Perkins and Raymond both said recruiting and retention of officers were issues before the pandemic impacted the budget. They are problems both plan to address at the appropriate time.
“The public reaction isn’t accurate,” Raymond said. “The conversation is, what do we need to do to attract qualified applicants? Raises. We’ve talked about it for years. We want to be equitable with neighboring agencies. But we can’t talk about that now. The reality is if you don’t cut us, other departments will have to cut. Take it from police and fire or furlough other employees. There will be negative consequences going through this pandemic.”

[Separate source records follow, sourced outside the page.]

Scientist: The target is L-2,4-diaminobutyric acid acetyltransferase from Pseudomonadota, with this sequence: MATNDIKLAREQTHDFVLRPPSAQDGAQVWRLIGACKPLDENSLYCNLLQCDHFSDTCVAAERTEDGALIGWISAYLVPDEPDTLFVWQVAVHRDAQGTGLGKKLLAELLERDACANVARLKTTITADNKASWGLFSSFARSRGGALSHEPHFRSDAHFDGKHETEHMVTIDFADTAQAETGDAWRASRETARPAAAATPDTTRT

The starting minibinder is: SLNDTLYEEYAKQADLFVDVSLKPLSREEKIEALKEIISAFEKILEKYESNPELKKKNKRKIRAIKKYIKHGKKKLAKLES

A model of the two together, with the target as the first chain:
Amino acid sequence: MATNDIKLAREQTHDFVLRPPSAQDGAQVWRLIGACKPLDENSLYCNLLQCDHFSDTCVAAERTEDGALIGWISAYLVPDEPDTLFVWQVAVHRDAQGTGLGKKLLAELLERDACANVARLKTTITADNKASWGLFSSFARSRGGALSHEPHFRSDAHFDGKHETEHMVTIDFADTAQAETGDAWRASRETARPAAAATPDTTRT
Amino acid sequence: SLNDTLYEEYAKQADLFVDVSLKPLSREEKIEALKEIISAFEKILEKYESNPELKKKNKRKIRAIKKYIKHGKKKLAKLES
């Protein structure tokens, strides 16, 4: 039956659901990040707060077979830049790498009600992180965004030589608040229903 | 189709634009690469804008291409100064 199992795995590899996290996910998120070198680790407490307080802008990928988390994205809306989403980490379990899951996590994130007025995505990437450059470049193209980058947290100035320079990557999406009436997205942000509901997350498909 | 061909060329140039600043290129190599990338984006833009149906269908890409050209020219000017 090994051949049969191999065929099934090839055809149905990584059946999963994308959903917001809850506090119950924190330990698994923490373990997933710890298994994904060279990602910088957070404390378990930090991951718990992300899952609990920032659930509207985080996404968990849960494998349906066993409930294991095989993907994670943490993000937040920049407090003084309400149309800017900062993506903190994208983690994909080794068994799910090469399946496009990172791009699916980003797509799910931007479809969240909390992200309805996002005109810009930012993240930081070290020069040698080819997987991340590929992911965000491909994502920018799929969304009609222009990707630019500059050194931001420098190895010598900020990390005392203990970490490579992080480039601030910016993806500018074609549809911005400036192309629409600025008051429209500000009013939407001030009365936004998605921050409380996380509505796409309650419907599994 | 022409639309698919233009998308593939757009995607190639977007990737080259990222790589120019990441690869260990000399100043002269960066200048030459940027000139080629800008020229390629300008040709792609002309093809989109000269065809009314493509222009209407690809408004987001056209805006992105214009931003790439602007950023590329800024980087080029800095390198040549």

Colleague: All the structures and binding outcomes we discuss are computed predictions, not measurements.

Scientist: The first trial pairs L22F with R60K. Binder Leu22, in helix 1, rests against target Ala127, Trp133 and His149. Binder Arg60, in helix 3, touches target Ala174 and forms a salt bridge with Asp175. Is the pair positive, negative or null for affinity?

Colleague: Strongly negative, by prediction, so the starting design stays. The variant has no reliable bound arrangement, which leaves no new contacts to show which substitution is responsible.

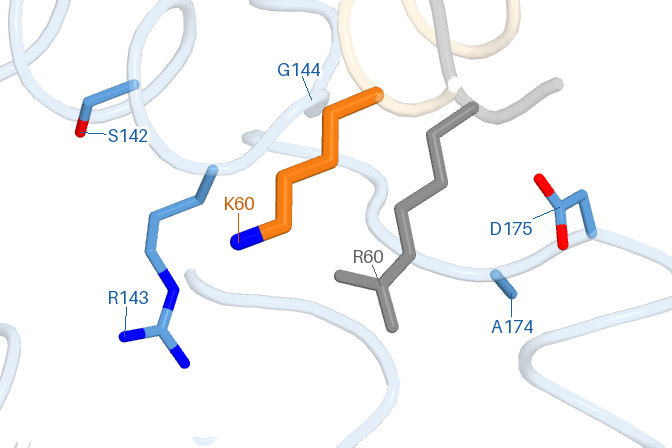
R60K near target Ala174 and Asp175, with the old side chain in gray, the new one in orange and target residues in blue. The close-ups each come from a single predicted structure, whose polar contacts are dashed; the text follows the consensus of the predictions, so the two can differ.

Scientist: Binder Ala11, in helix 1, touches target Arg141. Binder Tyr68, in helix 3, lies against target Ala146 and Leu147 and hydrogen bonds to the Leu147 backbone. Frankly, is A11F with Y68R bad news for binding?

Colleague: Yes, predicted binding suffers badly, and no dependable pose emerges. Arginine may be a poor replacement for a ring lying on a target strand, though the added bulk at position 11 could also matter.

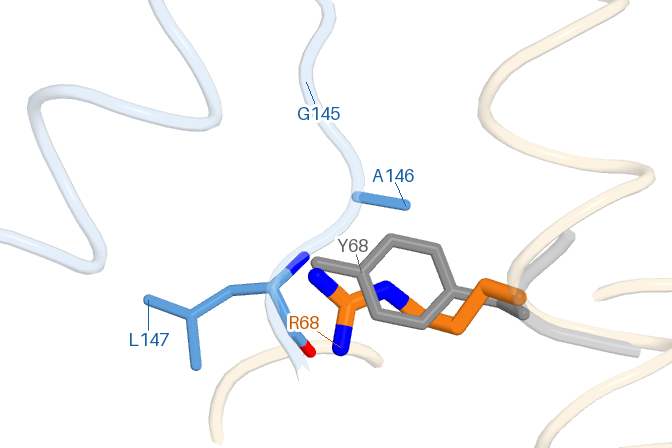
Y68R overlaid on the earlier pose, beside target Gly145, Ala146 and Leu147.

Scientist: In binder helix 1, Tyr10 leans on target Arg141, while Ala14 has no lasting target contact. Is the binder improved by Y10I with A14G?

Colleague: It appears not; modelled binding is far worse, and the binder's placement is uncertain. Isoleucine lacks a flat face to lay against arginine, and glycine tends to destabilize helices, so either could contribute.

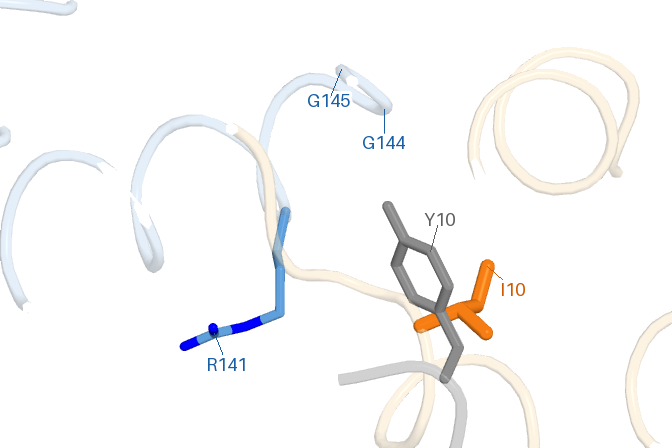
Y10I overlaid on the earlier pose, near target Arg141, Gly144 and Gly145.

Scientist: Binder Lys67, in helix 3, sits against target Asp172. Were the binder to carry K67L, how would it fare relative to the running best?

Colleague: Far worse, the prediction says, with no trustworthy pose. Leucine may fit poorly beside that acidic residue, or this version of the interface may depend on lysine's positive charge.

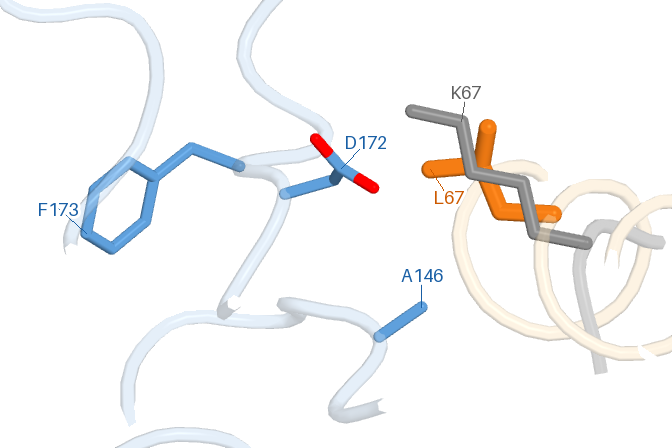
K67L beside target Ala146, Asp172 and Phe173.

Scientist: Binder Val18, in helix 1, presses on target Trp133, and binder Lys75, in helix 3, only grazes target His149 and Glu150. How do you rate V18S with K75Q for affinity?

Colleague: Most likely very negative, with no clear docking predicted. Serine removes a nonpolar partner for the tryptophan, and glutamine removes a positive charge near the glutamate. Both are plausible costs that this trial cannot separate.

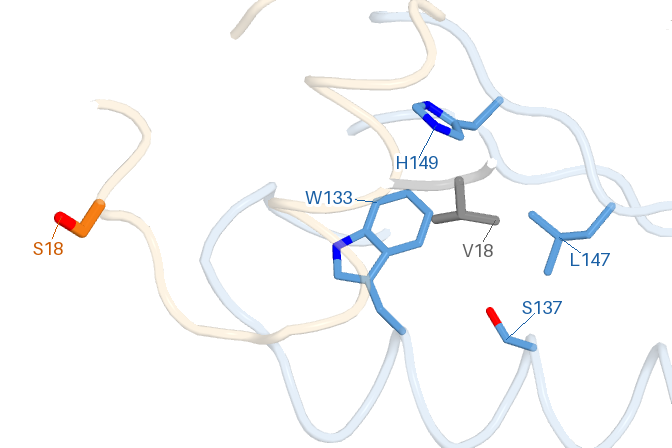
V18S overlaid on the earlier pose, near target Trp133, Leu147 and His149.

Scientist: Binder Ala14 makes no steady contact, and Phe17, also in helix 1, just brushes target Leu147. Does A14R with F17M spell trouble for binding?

“This isn’t a cut to public safety,” Perkins said. “It does not cut existing officers or impact future recruiting. It cuts funded vacancies that would not have been filled even if there was no pandemic. Most of the funds proposed to be cut from SPD’s budget were going to be returned to the General Fund at the end of the year due to difficulty recruiting new officers. In other words, most of the proposed cut isn’t a cut because it would not have been spent even under normal circumstances.”

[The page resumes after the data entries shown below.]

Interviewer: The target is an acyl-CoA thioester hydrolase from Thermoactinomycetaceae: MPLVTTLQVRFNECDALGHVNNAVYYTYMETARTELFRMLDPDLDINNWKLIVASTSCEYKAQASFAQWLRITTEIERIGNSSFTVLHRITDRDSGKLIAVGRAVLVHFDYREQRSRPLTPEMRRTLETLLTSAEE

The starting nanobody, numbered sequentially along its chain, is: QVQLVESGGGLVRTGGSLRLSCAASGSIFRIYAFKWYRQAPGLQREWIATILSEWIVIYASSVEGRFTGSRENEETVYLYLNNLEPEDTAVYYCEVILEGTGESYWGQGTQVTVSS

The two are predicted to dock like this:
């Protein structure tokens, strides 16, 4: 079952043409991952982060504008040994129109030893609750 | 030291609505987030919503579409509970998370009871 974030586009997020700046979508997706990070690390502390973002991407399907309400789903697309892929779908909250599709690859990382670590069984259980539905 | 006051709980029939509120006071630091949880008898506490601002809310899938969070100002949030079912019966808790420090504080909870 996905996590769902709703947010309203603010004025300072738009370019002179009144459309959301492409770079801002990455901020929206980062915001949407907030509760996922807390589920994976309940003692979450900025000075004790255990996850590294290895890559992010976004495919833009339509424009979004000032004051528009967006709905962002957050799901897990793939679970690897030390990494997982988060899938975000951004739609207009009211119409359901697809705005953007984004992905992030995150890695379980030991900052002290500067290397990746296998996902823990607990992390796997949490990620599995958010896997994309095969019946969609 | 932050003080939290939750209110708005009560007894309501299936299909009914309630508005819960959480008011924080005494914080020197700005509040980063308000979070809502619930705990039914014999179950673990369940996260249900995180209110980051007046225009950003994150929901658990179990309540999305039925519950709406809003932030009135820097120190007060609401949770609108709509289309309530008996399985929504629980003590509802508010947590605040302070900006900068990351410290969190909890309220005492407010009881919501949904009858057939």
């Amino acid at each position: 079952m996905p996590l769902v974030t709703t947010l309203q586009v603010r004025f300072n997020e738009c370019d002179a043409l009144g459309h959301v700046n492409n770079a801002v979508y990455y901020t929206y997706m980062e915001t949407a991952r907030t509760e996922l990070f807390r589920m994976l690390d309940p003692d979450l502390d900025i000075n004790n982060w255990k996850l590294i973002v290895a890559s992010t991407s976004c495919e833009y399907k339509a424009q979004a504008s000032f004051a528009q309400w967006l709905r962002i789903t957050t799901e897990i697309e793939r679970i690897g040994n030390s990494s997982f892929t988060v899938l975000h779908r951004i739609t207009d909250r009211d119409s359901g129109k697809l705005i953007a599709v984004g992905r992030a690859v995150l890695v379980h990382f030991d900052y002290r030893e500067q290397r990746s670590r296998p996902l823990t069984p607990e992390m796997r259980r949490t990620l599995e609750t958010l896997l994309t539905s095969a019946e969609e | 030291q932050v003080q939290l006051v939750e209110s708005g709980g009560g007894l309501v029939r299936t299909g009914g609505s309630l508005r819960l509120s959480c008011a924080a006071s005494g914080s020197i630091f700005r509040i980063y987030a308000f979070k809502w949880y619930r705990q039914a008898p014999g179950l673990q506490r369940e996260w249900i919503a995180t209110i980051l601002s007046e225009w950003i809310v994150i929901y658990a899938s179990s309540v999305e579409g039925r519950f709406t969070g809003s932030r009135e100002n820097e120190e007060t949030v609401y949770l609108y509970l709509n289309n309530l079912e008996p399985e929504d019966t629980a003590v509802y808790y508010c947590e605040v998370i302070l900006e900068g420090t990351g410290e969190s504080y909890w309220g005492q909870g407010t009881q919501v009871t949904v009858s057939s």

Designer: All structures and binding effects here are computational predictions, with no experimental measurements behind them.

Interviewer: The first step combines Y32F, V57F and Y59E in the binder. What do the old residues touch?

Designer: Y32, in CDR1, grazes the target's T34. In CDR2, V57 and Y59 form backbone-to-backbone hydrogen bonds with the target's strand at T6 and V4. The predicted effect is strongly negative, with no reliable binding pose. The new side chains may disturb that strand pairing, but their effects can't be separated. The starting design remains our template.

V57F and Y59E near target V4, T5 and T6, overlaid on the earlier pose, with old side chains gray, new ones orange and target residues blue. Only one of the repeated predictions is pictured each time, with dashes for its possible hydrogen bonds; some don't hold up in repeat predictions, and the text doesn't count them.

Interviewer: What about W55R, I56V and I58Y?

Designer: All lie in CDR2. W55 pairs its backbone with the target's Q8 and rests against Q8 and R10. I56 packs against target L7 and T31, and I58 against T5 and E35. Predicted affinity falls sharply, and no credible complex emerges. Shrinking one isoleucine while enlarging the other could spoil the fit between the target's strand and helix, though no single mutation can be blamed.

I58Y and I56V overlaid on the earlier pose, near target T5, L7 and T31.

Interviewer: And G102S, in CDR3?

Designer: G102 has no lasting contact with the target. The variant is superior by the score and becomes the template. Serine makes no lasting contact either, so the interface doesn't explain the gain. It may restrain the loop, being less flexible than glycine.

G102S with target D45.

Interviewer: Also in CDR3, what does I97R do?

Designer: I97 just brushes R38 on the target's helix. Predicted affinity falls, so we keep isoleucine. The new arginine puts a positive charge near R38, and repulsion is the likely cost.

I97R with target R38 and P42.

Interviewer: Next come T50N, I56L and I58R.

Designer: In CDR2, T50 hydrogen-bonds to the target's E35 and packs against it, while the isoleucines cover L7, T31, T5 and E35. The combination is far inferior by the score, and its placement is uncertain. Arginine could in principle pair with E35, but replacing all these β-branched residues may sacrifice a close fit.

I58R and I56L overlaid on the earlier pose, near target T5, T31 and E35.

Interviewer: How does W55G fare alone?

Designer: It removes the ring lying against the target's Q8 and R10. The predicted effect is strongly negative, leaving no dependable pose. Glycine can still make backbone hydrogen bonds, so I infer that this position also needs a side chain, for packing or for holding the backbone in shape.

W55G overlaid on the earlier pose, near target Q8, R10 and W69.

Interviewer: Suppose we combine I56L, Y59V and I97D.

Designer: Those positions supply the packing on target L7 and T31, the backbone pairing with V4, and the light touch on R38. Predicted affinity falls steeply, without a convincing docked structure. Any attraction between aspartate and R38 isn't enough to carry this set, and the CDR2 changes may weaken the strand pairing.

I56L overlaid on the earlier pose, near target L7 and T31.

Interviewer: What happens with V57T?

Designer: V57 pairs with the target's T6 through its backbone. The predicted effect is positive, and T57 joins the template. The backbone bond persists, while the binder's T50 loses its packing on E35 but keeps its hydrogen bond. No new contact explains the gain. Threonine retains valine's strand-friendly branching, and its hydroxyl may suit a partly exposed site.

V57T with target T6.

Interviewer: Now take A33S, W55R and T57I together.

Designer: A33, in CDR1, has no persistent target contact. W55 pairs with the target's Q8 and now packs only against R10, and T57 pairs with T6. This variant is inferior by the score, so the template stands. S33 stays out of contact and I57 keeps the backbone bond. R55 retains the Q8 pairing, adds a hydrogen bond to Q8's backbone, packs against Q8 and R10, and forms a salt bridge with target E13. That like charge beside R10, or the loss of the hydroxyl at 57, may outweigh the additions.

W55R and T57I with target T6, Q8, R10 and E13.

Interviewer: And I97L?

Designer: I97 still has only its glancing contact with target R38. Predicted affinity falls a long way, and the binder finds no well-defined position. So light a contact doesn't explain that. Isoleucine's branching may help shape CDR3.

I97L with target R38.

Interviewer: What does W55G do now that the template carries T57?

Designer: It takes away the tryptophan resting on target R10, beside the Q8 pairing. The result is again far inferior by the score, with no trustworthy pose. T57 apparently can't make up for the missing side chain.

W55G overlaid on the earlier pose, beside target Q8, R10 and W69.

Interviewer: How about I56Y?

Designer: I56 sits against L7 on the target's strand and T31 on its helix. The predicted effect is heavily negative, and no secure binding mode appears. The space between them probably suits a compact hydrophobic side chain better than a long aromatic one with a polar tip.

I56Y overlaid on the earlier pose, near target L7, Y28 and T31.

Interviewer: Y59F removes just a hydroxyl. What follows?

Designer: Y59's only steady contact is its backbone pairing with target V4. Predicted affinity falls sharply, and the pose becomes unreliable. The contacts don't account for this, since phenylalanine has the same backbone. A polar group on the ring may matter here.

Perkins added that citizens can play a role in resolving these issues moving forward.
“The only space between government and citizens is what we allow,” he said. “If citizens are as concerned about public safety as we are, I ask that they please join us by encouraging friends and family members to serve with the Shreveport Police Department. Filling our vacancies would make our community safer, but to accomplish that, we need community participation, which includes everything from reporting crimes to signing up to serve.”

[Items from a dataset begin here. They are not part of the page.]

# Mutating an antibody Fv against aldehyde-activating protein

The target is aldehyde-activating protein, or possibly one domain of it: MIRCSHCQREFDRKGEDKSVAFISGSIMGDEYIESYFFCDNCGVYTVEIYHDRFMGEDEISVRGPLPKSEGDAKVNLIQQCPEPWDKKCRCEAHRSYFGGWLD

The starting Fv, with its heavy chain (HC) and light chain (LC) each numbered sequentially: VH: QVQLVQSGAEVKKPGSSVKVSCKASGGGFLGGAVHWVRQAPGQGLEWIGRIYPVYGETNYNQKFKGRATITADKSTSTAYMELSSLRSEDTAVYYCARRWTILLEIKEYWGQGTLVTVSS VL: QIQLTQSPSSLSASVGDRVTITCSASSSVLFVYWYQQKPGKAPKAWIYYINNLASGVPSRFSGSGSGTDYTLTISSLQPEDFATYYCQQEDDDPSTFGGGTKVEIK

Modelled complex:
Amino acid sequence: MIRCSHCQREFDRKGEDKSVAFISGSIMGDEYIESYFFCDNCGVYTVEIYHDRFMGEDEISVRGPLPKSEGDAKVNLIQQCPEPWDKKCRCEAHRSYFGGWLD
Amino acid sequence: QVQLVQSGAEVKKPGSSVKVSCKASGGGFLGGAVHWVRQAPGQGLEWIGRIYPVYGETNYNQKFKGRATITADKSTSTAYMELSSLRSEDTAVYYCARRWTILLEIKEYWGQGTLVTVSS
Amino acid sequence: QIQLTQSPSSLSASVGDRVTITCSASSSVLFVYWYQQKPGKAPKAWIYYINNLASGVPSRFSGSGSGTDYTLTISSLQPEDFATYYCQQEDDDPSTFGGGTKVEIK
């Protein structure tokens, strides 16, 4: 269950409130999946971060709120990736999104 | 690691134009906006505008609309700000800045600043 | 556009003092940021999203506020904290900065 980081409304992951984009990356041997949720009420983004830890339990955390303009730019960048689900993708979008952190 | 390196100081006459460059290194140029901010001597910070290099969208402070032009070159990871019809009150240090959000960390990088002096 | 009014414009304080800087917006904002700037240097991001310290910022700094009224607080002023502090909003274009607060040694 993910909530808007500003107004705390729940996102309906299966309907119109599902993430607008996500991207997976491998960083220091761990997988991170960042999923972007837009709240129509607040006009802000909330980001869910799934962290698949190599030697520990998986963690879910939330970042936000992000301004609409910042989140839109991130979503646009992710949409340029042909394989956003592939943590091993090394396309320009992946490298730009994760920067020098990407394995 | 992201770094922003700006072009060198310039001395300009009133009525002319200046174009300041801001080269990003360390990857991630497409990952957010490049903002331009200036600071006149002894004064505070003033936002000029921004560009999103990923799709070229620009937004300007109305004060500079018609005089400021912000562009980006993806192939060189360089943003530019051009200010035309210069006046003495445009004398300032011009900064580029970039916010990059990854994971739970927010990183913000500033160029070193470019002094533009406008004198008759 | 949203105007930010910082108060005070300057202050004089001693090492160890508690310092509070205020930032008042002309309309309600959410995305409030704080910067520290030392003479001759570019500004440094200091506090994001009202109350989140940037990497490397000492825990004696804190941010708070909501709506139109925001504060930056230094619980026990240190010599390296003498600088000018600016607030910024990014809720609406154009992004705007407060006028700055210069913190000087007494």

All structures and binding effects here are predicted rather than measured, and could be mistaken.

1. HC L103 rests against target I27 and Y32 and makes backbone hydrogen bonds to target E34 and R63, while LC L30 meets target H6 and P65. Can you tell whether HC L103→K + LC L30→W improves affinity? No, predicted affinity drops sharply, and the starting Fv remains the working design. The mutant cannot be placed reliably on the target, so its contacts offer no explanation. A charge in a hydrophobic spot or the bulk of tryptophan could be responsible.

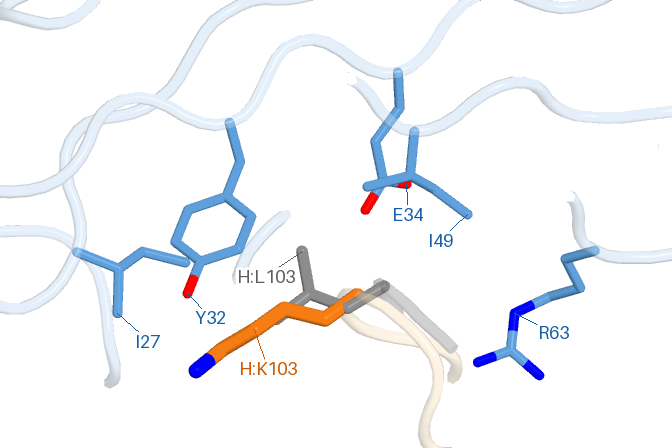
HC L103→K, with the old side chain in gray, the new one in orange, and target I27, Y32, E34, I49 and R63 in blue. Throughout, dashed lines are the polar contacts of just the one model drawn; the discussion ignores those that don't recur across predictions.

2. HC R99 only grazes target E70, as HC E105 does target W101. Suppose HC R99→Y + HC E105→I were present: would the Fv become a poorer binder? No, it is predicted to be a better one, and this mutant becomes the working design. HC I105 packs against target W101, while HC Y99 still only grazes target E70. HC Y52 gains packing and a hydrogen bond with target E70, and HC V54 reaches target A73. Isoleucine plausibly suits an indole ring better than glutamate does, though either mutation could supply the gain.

The proposed cuts are for the 2020 budget only. Perkins said he hopes the final impact will be less than estimated.
“Our hope is that our numbers will trend down, and the recovery will be swift, but we will have to wait and see,” he said. “That will be somewhat dependent upon the degree to which citizens and businesses comply with the guidance provided by medical experts.”
He said city officials are watching Congress, too. Senators Bill Cassidy, Louisiana, and Bob Menendez, New Jersey, have proposed a $500 billion stabilization fund for cities larger than 50,000 people. That fund would help Shreveport replenish some of, or perhaps all of, the cuts made. “We obviously support this bill, and it also has a lot of bipartisan support around the country,” he said. “So we will be watching that closely.”
Perkins added that it is too soon to consider the impact on the 2021 budget.
“We need to focus on what we can control,” he said. “This is an infectious and deadly virus for which there is no treatment or vaccine. The only thing we can control is our behavior. We need to continue practicing social distancing, wearing masks in public, washing hands, and staying home if we are sick or at high risk. Those are the things everyone can do to speed up Shreveport’s economic recovery.”